● WORK REQUIRED: What you write must match, character for character, the lines from the one with "7. The mutant" down to the one with "E62T, with no" in the listing below, minus its pictures.

● SOURCE INFORMATION:
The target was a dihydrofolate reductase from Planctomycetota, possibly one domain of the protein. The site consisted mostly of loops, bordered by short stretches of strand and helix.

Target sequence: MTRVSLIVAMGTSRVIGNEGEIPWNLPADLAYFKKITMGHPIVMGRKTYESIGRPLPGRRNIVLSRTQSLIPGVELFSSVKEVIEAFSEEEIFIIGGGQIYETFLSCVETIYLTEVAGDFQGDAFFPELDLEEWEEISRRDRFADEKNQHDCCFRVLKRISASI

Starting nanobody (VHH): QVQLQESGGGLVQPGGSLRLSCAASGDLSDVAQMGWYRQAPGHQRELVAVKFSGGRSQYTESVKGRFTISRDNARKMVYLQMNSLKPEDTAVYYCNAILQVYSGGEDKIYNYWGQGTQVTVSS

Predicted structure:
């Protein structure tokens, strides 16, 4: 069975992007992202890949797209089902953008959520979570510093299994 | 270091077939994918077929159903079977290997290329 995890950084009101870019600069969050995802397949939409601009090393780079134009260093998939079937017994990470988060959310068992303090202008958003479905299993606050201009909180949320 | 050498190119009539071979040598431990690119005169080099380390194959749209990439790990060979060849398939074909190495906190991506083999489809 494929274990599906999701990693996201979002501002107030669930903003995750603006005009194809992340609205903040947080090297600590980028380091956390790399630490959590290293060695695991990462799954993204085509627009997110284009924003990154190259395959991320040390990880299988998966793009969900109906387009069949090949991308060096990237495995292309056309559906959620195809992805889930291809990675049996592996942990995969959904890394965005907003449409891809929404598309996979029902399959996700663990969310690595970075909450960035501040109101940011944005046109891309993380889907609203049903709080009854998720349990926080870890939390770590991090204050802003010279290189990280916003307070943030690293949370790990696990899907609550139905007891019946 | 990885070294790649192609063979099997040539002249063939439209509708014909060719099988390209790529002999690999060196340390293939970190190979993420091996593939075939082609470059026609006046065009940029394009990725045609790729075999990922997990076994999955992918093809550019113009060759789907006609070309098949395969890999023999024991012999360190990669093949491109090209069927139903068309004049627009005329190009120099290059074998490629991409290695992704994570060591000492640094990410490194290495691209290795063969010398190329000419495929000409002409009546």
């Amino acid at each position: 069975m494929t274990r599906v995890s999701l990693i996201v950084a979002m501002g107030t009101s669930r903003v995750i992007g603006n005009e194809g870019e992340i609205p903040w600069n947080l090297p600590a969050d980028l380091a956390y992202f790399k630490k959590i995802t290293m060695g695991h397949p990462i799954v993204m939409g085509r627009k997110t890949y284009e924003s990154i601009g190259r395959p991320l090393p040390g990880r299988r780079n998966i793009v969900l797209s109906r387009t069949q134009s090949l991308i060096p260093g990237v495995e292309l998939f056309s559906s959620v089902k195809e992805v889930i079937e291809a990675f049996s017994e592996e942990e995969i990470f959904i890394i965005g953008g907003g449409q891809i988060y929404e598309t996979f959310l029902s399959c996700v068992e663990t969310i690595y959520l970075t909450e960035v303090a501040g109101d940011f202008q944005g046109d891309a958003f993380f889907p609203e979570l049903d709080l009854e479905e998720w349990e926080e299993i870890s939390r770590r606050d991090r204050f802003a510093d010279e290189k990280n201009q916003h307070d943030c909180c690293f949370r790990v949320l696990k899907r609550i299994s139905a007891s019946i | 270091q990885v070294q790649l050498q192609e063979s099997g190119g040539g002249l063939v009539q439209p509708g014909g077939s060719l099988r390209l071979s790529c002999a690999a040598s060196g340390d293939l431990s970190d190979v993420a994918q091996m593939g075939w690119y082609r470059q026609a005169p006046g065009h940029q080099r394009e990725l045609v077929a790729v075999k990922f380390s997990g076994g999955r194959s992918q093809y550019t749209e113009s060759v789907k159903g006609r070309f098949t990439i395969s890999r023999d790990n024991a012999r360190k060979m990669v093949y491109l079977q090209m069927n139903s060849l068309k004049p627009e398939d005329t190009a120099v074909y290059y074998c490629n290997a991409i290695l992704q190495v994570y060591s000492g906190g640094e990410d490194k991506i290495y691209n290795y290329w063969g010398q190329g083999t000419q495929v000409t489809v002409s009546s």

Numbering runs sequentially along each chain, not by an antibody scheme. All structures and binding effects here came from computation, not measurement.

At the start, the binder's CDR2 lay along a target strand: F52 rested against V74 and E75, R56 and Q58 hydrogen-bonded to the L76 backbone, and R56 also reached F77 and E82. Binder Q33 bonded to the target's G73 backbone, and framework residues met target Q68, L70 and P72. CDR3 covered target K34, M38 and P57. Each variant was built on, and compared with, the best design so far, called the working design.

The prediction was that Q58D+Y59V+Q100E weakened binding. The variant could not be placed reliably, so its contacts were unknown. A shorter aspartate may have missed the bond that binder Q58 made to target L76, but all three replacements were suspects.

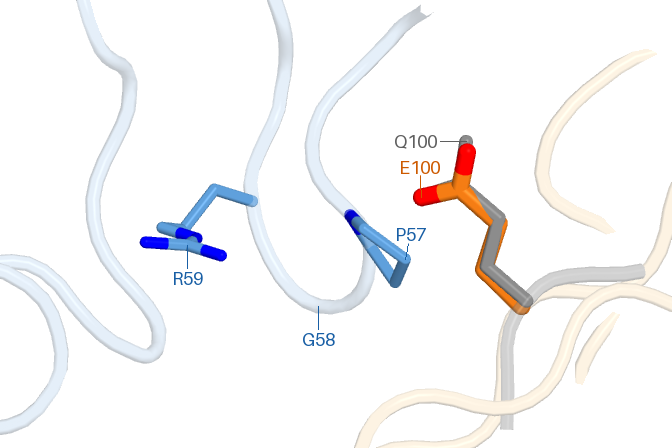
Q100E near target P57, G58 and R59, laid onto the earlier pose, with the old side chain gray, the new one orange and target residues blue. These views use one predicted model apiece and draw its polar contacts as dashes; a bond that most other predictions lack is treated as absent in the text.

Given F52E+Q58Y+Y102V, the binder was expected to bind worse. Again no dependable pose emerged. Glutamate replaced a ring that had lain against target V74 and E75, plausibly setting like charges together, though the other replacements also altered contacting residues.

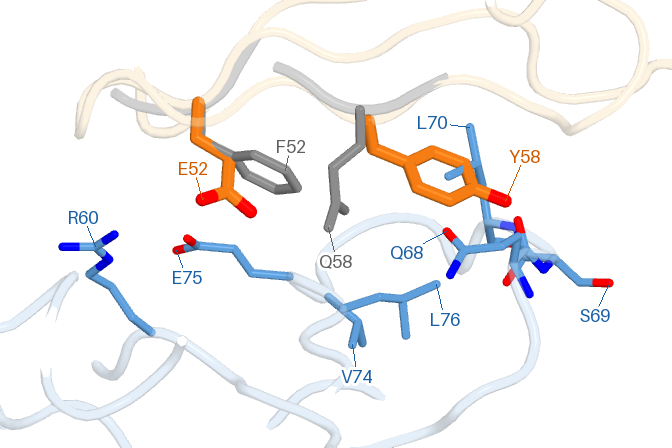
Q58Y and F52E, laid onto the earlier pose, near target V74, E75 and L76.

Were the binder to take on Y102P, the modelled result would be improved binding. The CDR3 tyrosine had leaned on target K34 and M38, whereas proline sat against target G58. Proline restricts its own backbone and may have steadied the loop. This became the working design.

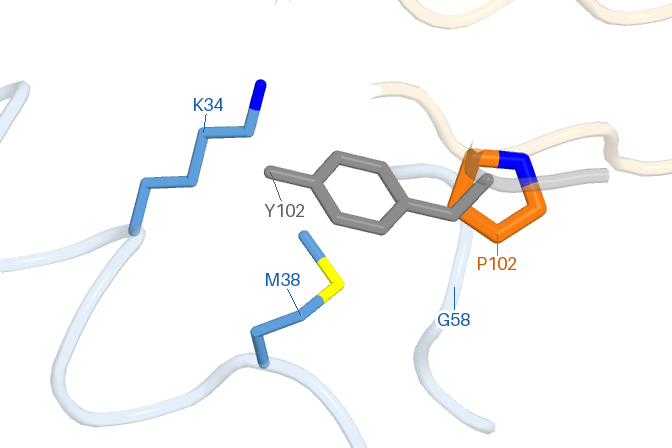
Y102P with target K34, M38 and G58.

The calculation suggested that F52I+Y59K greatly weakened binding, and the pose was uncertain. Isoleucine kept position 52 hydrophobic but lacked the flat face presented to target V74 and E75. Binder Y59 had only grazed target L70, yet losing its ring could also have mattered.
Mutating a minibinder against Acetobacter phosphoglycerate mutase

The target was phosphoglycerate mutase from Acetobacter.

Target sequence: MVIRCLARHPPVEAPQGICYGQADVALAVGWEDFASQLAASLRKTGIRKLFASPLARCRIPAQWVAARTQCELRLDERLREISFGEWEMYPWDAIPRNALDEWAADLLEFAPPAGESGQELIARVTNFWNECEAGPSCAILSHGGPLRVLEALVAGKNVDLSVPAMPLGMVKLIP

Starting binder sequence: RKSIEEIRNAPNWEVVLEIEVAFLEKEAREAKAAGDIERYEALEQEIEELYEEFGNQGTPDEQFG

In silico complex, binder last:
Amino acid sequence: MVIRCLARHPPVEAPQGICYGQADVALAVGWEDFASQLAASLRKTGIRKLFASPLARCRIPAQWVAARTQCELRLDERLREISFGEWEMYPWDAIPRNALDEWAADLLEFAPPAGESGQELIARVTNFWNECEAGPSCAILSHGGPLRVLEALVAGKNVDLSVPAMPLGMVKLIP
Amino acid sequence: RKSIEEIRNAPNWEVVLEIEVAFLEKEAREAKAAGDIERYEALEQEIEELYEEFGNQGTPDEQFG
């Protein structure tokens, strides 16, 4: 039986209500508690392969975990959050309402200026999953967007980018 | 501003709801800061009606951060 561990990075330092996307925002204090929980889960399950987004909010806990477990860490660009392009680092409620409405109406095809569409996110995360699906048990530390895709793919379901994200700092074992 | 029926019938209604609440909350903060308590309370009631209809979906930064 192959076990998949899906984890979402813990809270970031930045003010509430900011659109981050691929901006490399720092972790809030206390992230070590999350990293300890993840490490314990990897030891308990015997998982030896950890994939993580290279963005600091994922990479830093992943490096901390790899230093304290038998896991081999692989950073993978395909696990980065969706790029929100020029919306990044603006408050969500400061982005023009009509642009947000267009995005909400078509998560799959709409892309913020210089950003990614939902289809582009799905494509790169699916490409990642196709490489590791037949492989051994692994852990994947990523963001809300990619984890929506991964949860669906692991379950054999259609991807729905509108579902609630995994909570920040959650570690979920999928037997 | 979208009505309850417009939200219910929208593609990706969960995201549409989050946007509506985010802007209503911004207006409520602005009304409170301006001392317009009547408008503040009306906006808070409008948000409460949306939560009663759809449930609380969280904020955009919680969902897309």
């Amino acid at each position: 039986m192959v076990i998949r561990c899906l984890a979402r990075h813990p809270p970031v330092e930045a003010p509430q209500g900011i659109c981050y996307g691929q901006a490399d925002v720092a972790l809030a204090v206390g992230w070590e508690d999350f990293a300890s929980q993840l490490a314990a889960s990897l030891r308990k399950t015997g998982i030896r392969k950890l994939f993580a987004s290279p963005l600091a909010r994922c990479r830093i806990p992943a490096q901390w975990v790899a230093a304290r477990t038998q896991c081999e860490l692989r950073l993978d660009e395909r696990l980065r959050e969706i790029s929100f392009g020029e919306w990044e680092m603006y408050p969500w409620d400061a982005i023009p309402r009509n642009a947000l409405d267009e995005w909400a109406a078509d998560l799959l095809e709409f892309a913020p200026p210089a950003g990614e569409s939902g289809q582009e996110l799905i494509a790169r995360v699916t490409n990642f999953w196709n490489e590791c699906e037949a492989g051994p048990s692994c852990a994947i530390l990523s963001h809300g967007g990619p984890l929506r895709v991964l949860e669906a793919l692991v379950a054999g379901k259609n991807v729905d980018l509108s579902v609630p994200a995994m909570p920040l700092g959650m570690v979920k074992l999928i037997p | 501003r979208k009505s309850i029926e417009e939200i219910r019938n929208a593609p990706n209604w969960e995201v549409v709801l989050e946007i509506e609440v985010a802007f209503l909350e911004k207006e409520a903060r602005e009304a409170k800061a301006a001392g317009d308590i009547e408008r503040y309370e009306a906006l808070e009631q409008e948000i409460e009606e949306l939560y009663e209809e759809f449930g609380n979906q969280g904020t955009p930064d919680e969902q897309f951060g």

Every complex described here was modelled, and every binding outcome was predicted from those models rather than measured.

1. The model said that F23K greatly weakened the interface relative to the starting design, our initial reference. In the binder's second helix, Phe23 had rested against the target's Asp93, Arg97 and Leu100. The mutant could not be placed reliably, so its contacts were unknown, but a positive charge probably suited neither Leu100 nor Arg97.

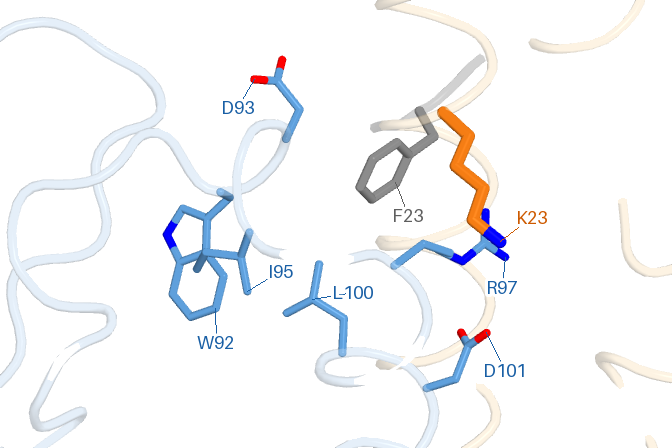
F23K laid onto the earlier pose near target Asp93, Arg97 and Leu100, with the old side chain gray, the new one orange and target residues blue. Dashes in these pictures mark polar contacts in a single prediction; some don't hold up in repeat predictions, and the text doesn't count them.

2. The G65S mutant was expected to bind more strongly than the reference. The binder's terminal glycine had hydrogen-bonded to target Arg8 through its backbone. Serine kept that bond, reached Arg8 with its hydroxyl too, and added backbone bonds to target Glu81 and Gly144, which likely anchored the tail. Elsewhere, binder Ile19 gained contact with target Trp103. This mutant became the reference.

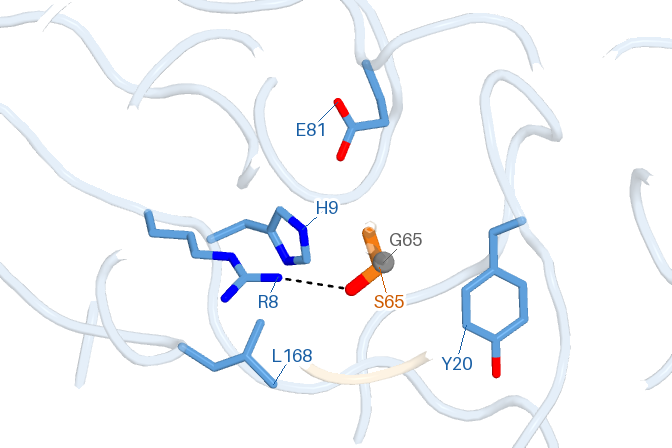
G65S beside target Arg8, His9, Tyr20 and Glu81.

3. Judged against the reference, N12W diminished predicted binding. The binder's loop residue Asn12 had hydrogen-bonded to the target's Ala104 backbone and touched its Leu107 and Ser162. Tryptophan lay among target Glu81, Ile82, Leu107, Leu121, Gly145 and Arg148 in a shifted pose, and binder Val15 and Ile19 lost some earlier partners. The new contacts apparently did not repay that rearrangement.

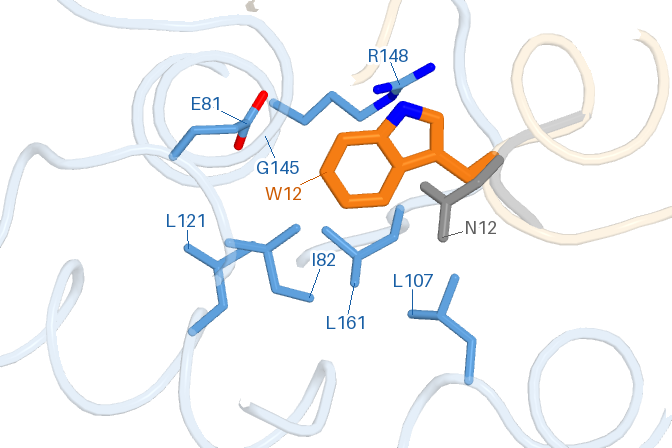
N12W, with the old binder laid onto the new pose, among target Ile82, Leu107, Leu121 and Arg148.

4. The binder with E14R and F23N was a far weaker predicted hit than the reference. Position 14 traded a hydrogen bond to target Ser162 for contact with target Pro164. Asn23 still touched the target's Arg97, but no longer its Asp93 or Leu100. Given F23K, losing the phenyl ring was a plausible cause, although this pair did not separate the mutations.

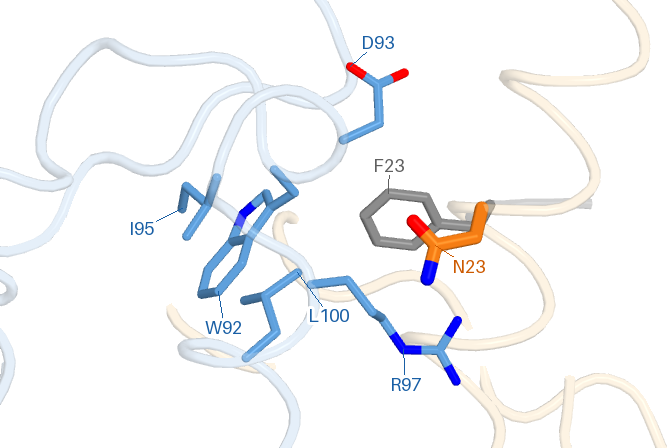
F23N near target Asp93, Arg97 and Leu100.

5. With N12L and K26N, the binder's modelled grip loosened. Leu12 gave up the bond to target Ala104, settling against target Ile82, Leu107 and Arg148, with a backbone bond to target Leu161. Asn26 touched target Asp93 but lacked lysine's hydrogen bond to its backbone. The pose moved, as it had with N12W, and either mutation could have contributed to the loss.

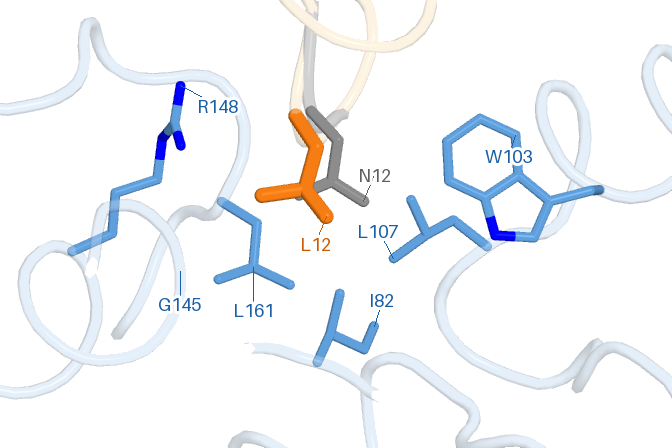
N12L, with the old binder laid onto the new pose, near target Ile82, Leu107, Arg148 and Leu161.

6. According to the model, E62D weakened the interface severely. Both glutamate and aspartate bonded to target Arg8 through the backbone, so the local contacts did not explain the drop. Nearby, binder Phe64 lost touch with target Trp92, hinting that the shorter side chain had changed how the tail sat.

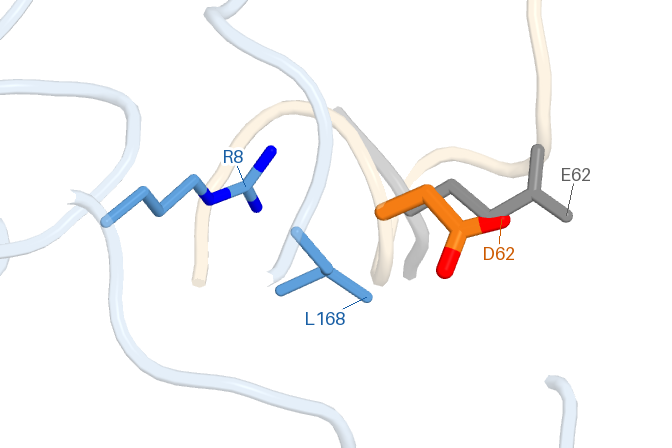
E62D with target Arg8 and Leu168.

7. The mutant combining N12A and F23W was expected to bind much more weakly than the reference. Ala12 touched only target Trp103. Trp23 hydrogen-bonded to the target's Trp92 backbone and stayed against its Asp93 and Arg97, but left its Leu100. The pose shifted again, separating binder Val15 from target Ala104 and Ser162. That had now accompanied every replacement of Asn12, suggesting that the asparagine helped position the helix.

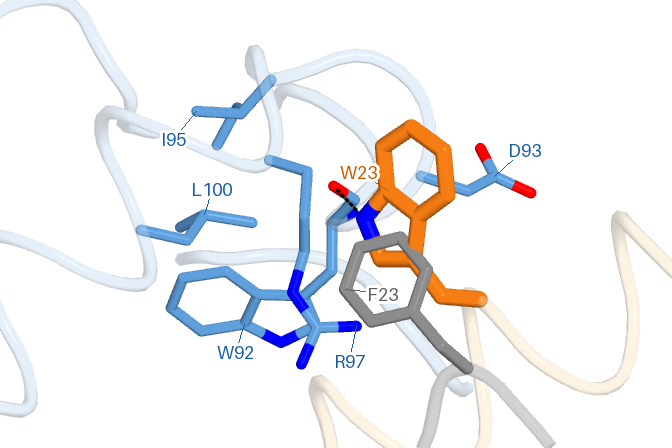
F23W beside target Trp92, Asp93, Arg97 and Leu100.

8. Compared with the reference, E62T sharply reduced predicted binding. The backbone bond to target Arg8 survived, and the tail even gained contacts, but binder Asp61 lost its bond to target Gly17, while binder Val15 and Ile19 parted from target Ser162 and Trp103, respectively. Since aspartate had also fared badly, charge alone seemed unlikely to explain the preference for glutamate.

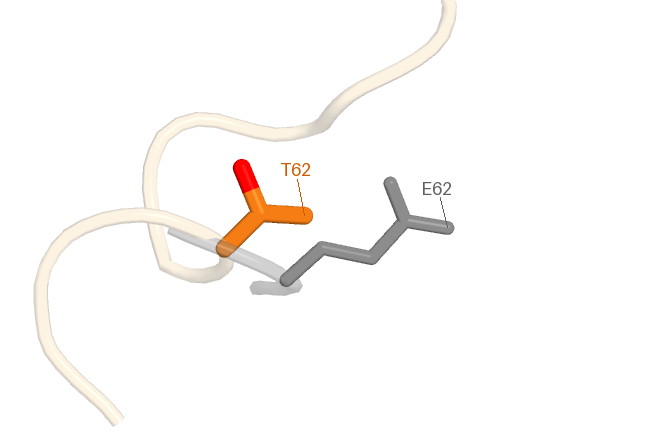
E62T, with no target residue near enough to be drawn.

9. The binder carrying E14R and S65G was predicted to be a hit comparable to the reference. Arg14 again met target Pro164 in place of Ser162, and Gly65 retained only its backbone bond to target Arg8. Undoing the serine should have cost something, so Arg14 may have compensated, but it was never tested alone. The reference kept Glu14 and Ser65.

● ANSWER TO THIS TASK:
7. The mutant combining N12A and F23W was expected to bind much more weakly than the reference. Ala12 touched only target Trp103. Trp23 hydrogen-bonded to the target's Trp92 backbone and stayed against its Asp93 and Arg97, but left its Leu100. The pose shifted again, separating binder Val15 from target Ala104 and Ser162. That had now accompanied every replacement of Asn12, suggesting that the asparagine helped position the helix.

F23W beside target Trp92, Asp93, Arg97 and Leu100.

8. Compared with the reference, E62T sharply reduced predicted binding. The backbone bond to target Arg8 survived, and the tail even gained contacts, but binder Asp61 lost its bond to target Gly17, while binder Val15 and Ile19 parted from target Ser162 and Trp103, respectively. Since aspartate had also fared badly, charge alone seemed unlikely to explain the preference for glutamate.

E62T, with no target residue near enough to be drawn.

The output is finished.